Penelitian Setara Institute tahun 2017 menyatakan bahwa masjid-masjid yang berada di lokasi perumahan dan kampus dinilai menjadi sarang radikalisme dan intoleransi. Jika mengacu dari hasil tersebut, sebutan ‘pesantren’, ‘masjid’ adalah tempat-tempat yang memang erat dengan ajaran islam. Oleh karenanya, mau tidak mau akhirnya opini publik tergiring bahwa islam sama dengan radikal.
Apakah betul Islam mengajarkan terorisme dan bunuh diri? Jika mengkaji Islam dengan mendalam, tidak ada satu ayat pun yang memerintahkan untuk berbuat demikian. Islam adalah agama damai, agama yang melarang menyakiti diri sendiri apalagi orang lain. Sungguh jika ajaran islam dikaitkan dengan aksi-aksi keji semacam itu sangatlah tidak pantas.
Jikalau benar orang yang melakukan aksi teror tersebut adalah seorang muslim, maka yang ia adopsi bukanlah ajaran dari islam itu sendiri.
Tipuan islamophobia sungguh membahayakan karena dengan itu masyarakat justru akan semakin jauh dengan agamanya, semakin takut untuk mempelajari Islam dan semakin menaruh curiga dengan kajian keislaman. Inilah opini yang sengaja dimunculkan untuk menutupi penyebab sebetulnya masalah yang ada saat ini.

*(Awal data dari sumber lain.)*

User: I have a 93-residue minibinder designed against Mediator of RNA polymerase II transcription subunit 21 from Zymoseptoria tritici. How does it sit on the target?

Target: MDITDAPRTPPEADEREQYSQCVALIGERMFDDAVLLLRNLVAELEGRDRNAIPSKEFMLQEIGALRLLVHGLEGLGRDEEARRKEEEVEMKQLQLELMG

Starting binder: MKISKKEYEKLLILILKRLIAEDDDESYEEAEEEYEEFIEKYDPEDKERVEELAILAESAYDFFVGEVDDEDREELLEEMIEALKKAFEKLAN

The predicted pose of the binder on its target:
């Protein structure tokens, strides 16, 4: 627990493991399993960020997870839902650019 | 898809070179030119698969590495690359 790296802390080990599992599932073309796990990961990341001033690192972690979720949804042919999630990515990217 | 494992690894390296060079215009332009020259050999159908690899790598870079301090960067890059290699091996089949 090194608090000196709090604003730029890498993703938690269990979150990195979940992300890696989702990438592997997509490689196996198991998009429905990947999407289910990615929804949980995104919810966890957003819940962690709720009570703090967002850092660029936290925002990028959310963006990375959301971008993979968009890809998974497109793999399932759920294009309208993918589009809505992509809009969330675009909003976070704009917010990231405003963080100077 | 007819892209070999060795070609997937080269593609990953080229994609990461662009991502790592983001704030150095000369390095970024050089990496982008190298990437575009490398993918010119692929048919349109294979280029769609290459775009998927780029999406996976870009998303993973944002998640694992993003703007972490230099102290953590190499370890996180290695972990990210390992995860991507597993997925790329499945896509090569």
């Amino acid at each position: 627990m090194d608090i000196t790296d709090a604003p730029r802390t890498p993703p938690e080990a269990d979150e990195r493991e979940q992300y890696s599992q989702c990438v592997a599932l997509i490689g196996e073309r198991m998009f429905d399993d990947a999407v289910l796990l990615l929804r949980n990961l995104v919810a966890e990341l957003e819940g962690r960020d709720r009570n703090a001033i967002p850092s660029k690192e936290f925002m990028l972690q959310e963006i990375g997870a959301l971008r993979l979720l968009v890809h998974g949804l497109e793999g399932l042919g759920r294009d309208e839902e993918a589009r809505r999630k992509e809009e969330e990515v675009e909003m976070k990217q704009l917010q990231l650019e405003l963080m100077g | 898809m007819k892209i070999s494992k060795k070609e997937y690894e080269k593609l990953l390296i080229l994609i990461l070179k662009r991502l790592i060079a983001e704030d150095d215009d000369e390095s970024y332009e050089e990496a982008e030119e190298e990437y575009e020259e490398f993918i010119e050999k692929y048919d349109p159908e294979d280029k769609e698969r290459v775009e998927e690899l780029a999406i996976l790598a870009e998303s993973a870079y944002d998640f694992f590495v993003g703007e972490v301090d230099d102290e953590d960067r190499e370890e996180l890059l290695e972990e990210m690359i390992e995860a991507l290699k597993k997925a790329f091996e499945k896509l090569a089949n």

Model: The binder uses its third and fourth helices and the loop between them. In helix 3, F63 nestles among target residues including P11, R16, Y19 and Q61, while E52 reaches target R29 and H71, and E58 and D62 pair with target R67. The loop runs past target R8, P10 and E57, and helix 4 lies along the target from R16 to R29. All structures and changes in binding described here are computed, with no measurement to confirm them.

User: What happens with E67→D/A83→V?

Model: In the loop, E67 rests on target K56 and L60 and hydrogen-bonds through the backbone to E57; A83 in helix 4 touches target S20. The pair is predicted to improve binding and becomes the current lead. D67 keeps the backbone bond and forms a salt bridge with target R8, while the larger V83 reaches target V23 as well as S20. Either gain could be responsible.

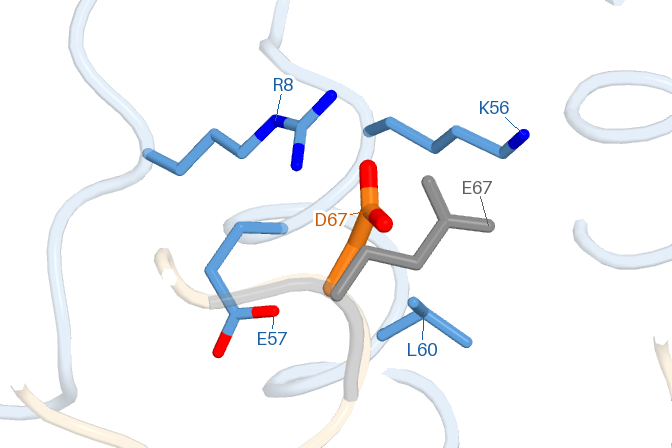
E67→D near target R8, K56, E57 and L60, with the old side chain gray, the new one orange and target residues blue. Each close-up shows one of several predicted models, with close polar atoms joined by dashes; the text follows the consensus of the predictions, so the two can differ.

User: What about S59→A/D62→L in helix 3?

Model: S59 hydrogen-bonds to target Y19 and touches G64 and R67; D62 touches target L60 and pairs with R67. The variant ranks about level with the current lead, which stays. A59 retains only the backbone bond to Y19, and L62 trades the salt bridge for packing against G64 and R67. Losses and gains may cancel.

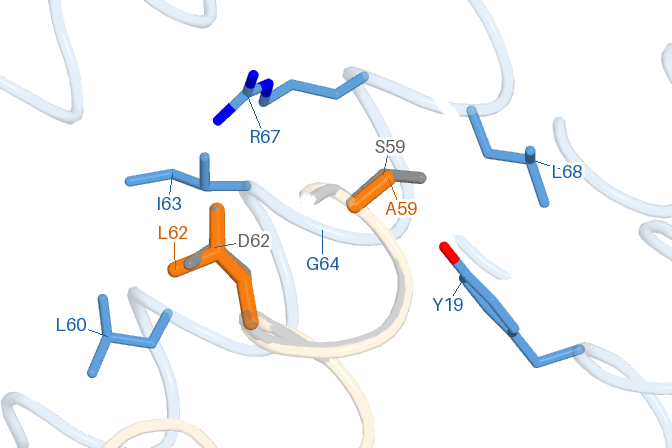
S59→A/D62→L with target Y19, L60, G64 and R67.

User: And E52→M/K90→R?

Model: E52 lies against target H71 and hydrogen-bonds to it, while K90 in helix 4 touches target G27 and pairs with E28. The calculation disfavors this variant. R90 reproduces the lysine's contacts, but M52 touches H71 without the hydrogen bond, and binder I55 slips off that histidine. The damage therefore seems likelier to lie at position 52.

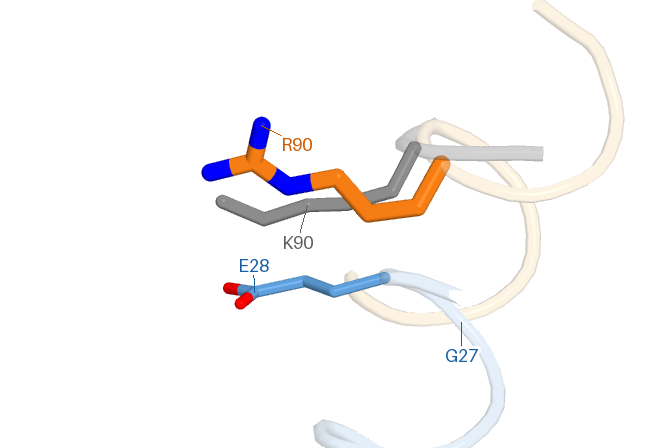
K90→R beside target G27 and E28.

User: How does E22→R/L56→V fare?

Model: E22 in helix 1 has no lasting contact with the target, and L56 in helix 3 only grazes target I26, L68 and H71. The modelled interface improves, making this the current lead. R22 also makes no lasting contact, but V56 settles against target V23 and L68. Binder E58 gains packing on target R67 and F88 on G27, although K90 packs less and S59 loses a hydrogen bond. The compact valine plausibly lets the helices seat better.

Adalah sekulerisme yaitu paham yang memisahkan agama dari kehidupan. Paham ini menjadikan manusia seolah-olah hidup dalam dua ranah yaitu ranah dengan agama (di masjid saja) dan ranah non agama (tempat umum). Jika manusia bisa hidup mulia dengan pedoman agama, maka kenapa peran agama hanya dibatasi di tempat tertentu saja?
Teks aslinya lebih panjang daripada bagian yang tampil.